INFORMATION GIVEN:
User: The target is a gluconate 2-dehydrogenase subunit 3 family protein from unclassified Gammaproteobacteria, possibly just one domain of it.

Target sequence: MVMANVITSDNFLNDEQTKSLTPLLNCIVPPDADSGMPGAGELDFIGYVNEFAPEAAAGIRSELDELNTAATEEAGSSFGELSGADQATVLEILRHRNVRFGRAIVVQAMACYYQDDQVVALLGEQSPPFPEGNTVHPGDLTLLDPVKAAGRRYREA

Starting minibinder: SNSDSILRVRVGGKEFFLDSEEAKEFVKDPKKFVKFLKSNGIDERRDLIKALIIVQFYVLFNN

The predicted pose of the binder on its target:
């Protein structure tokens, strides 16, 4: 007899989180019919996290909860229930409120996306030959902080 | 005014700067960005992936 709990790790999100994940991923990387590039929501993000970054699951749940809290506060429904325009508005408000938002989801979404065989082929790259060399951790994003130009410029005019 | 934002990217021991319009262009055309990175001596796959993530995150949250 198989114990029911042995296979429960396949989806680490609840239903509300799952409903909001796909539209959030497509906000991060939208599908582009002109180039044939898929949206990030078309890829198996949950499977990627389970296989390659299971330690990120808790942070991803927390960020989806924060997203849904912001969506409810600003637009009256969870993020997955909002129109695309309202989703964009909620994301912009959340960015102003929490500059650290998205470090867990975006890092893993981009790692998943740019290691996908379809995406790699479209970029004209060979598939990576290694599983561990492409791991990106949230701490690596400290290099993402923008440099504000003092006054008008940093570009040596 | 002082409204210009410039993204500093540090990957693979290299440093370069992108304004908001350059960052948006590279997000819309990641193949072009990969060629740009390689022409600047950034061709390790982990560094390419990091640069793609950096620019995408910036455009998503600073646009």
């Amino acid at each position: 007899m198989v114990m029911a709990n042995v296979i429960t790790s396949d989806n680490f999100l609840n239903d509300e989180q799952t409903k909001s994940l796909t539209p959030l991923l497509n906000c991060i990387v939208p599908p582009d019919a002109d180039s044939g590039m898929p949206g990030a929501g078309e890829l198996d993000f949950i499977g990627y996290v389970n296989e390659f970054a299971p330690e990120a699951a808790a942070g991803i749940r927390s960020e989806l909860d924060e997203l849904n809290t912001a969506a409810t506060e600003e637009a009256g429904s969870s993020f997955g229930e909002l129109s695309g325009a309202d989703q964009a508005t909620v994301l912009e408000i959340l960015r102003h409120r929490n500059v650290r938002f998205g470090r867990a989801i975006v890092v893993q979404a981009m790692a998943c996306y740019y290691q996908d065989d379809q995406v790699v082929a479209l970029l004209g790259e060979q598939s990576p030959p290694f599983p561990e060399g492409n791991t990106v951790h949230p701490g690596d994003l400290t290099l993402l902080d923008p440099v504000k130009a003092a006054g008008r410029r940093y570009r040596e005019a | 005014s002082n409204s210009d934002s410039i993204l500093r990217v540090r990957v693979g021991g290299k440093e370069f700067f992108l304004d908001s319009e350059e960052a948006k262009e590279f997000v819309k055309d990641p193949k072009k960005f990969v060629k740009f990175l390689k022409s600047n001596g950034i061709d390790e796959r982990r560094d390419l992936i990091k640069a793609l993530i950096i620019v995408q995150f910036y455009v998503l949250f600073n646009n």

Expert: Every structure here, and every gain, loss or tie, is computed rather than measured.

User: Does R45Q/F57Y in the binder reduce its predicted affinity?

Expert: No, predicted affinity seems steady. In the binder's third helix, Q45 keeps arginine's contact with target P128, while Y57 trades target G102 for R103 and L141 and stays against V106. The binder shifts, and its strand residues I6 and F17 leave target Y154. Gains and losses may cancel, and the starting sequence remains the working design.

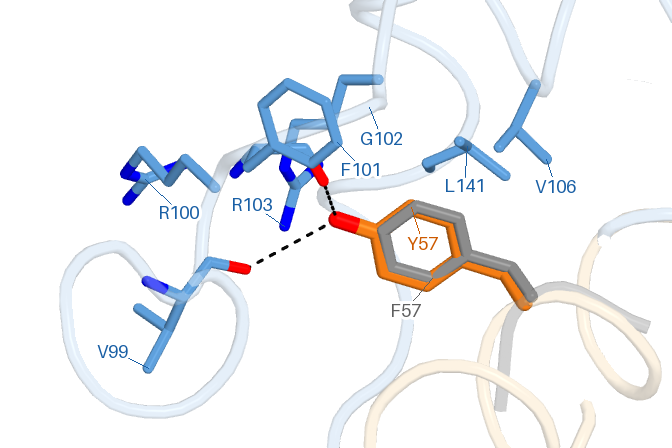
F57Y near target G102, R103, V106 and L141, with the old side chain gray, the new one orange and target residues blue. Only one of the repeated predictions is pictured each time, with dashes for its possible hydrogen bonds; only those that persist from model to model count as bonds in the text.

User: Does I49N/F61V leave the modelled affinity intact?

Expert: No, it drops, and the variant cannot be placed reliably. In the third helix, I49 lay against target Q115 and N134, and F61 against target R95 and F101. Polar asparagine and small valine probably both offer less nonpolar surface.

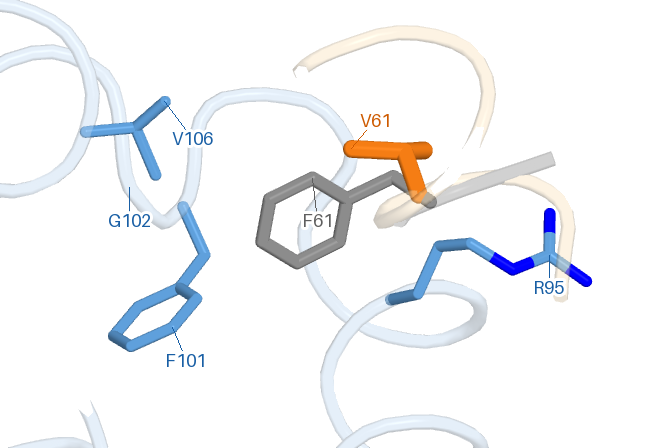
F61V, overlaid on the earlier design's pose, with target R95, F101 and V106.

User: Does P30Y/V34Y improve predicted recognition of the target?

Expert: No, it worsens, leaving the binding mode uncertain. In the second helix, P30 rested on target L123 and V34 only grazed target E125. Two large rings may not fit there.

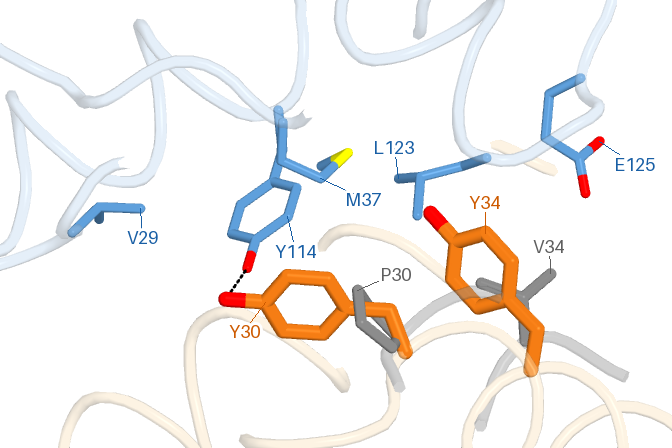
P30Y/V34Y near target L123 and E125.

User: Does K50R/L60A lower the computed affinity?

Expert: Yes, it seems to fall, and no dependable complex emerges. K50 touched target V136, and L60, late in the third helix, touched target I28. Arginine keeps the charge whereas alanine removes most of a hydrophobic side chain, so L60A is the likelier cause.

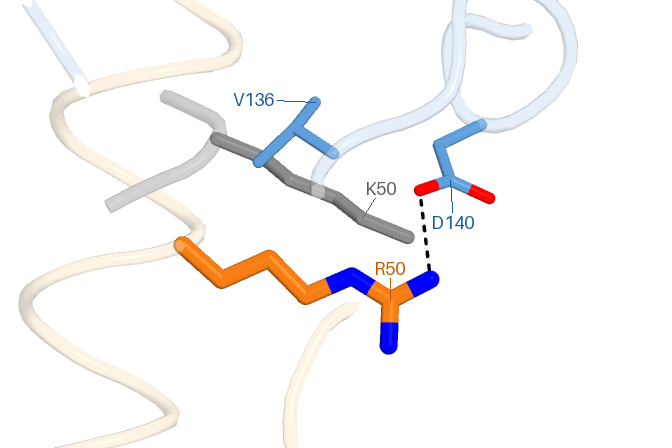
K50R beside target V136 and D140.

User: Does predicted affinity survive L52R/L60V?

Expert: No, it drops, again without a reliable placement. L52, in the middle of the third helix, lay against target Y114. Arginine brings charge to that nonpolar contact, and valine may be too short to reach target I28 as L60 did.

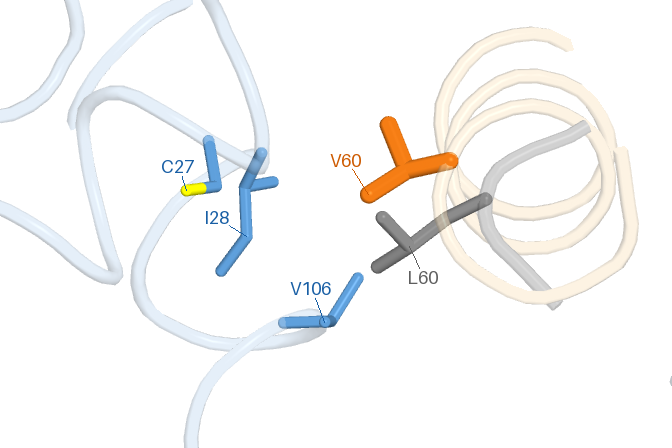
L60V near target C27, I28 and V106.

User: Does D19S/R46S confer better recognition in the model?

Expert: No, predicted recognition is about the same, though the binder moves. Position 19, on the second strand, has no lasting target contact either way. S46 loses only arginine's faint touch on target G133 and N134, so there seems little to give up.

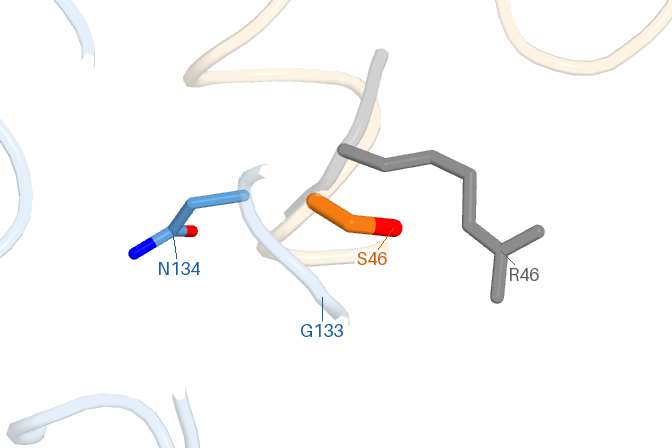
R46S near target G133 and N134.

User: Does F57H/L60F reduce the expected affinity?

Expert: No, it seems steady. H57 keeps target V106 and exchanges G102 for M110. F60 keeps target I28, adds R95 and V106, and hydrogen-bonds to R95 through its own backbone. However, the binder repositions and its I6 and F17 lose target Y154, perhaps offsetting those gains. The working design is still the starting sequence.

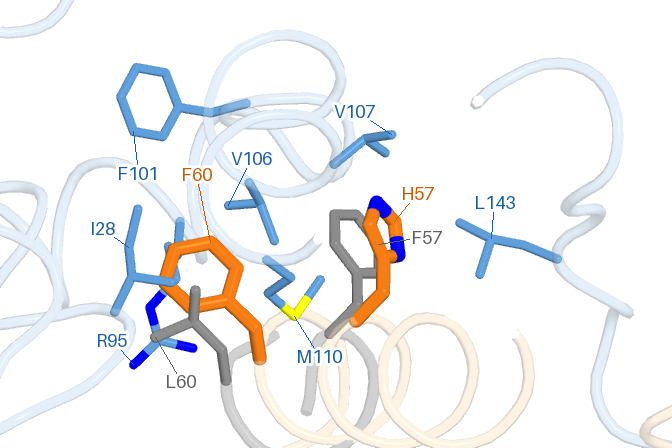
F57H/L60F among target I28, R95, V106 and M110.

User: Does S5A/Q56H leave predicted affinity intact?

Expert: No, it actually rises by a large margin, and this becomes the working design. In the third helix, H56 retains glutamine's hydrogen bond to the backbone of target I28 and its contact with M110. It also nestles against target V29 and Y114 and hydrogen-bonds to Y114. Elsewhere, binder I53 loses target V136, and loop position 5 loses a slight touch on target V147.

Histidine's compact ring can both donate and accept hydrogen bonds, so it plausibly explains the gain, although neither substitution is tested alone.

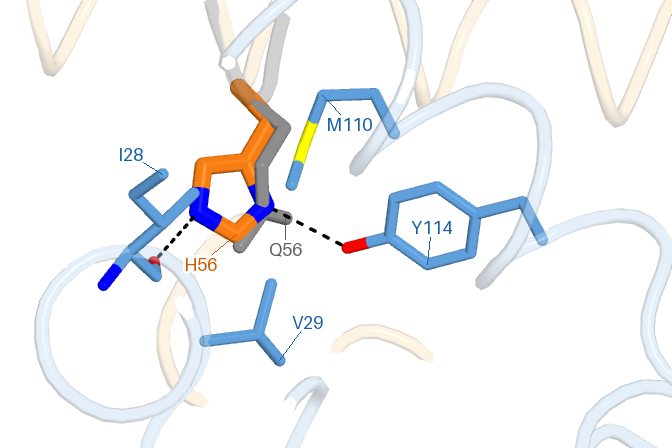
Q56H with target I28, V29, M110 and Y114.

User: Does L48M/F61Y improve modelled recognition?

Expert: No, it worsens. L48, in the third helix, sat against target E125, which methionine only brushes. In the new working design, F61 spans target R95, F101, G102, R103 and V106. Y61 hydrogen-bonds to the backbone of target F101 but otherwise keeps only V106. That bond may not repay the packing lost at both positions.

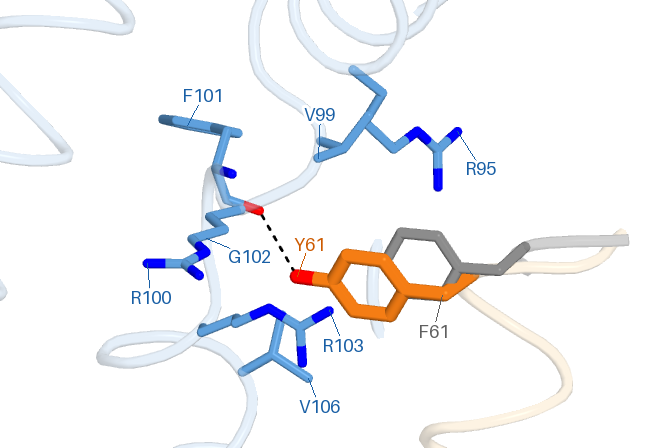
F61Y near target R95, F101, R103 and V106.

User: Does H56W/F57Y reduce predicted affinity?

WHAT TO PRODUCE: Only lines holding the word "computed" are wanted here; copy each from the listing.

RESPONSE BELOW:
Expert: Every structure here, and every gain, loss or tie, is computed rather than measured.
User: Does K50R/L60A lower the computed affinity?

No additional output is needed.